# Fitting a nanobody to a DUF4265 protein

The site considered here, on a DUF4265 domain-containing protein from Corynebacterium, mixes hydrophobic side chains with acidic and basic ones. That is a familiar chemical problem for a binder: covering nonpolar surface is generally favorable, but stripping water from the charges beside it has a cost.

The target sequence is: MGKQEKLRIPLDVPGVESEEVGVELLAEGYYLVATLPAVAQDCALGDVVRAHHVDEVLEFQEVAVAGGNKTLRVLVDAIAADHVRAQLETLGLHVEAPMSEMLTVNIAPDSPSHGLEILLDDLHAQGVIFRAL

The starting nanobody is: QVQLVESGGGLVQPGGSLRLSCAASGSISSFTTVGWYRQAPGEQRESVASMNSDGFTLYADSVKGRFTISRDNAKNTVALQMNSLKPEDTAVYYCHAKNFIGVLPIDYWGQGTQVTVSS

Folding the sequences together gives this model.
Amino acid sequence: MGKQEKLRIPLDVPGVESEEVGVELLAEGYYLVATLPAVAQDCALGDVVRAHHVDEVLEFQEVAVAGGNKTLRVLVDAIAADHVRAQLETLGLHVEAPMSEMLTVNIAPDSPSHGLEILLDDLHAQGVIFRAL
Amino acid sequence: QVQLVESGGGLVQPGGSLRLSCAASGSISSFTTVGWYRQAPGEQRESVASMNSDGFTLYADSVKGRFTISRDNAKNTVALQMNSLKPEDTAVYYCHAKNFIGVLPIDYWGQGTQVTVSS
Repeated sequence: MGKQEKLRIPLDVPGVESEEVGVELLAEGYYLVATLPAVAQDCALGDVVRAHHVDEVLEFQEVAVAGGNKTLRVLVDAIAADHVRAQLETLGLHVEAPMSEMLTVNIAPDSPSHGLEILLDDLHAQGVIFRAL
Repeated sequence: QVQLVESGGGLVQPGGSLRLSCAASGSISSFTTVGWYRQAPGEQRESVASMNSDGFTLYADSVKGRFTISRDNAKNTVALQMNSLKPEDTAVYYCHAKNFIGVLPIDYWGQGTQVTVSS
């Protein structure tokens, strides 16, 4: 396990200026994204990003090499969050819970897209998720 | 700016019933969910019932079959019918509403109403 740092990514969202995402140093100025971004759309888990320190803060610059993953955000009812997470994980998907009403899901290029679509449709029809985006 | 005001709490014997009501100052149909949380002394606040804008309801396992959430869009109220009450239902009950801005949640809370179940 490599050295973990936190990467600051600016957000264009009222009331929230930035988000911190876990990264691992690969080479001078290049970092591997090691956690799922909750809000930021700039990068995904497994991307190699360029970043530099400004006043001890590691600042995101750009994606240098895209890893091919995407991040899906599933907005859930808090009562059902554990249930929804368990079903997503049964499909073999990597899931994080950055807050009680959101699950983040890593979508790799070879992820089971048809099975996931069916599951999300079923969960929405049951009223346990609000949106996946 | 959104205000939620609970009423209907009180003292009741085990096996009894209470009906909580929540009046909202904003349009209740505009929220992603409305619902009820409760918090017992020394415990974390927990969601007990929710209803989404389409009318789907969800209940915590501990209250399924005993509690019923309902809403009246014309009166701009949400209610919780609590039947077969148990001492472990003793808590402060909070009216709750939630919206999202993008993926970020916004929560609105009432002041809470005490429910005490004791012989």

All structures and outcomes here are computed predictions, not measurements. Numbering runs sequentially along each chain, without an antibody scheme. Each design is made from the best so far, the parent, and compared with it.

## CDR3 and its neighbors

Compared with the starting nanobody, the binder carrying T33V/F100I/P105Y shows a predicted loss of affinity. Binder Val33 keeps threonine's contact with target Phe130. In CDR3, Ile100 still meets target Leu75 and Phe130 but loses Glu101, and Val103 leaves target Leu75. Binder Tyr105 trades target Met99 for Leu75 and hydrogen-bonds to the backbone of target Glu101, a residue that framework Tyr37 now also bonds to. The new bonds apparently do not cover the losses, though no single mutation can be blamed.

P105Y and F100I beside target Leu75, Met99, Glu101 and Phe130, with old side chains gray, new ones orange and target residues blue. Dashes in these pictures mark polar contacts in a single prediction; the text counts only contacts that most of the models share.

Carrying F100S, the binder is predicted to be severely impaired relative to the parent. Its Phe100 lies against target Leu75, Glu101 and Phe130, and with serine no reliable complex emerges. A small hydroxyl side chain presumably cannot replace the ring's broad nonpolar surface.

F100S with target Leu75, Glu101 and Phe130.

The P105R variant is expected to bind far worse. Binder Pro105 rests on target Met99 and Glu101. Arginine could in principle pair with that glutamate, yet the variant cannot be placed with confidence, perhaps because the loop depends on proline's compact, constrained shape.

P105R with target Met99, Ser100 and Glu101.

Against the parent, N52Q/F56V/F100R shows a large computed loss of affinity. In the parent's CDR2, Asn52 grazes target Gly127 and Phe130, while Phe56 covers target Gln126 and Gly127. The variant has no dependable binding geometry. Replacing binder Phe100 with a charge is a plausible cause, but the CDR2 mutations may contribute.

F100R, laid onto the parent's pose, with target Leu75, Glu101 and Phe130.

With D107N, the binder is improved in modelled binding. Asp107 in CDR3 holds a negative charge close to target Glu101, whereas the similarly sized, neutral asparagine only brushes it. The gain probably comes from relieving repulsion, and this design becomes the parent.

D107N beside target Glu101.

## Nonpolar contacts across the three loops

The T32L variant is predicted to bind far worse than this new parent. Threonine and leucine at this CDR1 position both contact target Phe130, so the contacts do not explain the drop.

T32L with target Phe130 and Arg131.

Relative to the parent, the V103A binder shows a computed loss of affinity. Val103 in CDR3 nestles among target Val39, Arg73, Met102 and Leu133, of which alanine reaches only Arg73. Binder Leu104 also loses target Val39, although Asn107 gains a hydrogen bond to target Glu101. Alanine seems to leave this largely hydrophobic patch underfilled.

···

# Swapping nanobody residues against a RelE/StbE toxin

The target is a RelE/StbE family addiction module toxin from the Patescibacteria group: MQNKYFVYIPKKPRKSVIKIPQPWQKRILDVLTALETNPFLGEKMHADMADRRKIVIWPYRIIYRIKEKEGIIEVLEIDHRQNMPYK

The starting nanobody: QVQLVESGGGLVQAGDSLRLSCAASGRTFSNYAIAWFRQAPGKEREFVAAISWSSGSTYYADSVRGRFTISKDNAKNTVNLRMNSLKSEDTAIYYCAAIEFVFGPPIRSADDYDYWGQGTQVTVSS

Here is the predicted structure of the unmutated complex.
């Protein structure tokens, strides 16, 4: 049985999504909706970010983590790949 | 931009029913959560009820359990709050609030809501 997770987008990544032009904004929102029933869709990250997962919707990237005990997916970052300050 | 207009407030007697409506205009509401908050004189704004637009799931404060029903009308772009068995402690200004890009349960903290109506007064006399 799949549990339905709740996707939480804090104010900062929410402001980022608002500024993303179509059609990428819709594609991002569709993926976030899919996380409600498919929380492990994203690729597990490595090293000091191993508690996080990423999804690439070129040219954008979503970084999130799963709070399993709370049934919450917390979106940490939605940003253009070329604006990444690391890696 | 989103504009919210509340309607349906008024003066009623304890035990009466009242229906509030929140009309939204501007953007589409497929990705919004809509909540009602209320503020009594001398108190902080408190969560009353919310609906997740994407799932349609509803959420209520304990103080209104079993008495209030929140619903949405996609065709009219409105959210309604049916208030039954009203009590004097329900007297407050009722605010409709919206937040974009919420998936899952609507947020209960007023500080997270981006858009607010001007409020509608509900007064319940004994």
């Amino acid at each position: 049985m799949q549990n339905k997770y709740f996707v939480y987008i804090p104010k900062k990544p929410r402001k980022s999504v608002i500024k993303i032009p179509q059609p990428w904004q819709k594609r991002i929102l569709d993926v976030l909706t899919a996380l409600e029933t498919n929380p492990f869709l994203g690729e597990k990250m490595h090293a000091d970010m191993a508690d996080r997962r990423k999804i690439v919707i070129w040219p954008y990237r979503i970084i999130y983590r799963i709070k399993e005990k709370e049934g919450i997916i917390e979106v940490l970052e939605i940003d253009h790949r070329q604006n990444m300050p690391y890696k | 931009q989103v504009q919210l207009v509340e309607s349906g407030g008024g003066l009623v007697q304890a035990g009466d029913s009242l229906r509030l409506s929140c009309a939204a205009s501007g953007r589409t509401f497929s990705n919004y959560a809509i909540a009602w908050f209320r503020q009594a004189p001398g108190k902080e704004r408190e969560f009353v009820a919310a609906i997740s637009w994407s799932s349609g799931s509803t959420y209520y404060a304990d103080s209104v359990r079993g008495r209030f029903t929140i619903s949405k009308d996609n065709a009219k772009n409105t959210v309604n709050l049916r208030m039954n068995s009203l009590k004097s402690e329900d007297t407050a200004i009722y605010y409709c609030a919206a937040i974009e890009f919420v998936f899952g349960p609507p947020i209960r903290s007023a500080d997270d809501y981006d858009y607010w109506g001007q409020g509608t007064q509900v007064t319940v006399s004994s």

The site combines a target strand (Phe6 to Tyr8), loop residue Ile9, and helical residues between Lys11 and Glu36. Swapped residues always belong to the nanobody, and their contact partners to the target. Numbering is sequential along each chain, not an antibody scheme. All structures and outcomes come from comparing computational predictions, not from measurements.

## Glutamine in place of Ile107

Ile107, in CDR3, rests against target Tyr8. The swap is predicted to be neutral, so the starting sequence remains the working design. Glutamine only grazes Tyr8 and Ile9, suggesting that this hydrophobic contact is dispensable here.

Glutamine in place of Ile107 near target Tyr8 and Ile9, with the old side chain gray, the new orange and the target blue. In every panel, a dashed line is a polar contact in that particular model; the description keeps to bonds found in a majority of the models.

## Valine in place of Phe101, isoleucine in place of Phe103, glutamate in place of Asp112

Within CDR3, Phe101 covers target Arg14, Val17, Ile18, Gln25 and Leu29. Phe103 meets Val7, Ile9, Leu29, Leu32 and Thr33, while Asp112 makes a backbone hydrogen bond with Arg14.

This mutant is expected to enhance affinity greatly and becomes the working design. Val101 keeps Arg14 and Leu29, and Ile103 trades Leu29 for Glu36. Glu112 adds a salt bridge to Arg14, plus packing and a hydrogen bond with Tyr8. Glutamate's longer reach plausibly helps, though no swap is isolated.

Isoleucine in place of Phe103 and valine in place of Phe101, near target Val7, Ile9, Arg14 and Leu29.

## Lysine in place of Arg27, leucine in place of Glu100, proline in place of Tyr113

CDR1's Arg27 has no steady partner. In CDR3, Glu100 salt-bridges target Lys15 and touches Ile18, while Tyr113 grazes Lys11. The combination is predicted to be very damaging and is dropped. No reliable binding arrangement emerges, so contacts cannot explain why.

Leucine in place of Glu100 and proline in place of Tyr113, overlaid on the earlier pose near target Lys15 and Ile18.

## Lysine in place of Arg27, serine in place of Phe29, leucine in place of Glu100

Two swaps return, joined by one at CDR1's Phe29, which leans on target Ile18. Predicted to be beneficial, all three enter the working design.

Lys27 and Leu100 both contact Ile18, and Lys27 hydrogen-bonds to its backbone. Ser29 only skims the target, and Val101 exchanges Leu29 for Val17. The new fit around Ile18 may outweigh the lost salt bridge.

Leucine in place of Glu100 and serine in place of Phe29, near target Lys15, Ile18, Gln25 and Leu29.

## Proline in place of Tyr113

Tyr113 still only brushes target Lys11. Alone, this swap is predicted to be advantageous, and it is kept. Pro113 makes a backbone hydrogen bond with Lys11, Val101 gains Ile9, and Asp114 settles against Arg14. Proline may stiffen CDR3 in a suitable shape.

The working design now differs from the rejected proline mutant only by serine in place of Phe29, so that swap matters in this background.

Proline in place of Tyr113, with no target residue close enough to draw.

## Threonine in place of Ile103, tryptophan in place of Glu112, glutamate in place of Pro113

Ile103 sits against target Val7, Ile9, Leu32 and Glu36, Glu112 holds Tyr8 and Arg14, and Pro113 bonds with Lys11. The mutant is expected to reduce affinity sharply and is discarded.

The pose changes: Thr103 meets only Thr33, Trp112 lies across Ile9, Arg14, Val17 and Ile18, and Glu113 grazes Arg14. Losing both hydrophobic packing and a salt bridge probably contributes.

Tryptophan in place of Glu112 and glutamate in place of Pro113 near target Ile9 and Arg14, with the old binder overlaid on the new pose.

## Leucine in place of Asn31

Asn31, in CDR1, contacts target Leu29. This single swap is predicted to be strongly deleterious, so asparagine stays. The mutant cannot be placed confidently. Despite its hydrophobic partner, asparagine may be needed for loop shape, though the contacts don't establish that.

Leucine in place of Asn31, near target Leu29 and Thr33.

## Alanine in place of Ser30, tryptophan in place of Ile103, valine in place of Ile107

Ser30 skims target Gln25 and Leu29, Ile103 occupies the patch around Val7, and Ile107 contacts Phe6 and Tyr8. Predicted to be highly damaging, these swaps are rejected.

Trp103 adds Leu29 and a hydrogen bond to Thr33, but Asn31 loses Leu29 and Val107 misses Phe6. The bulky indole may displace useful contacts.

···

Work to be completed - Proceeding from the line containing "The site combines" through the line containing "Isoleucine in place of Phe103 and", transcribe the lines above exactly, both end lines included.

Task answer -
The site combines a target strand (Phe6 to Tyr8), loop residue Ile9, and helical residues between Lys11 and Glu36. Swapped residues always belong to the nanobody, and their contact partners to the target. Numbering is sequential along each chain, not an antibody scheme. All structures and outcomes come from comparing computational predictions, not from measurements.

## Glutamine in place of Ile107

Ile107, in CDR3, rests against target Tyr8. The swap is predicted to be neutral, so the starting sequence remains the working design. Glutamine only grazes Tyr8 and Ile9, suggesting that this hydrophobic contact is dispensable here.

Glutamine in place of Ile107 near target Tyr8 and Ile9, with the old side chain gray, the new orange and the target blue. In every panel, a dashed line is a polar contact in that particular model; the description keeps to bonds found in a majority of the models.

## Valine in place of Phe101, isoleucine in place of Phe103, glutamate in place of Asp112

Within CDR3, Phe101 covers target Arg14, Val17, Ile18, Gln25 and Leu29. Phe103 meets Val7, Ile9, Leu29, Leu32 and Thr33, while Asp112 makes a backbone hydrogen bond with Arg14.

This mutant is expected to enhance affinity greatly and becomes the working design. Val101 keeps Arg14 and Leu29, and Ile103 trades Leu29 for Glu36. Glu112 adds a salt bridge to Arg14, plus packing and a hydrogen bond with Tyr8. Glutamate's longer reach plausibly helps, though no swap is isolated.

Isoleucine in place of Phe103 and valine in place of Phe101, near target Val7, Ile9, Arg14 and Leu29.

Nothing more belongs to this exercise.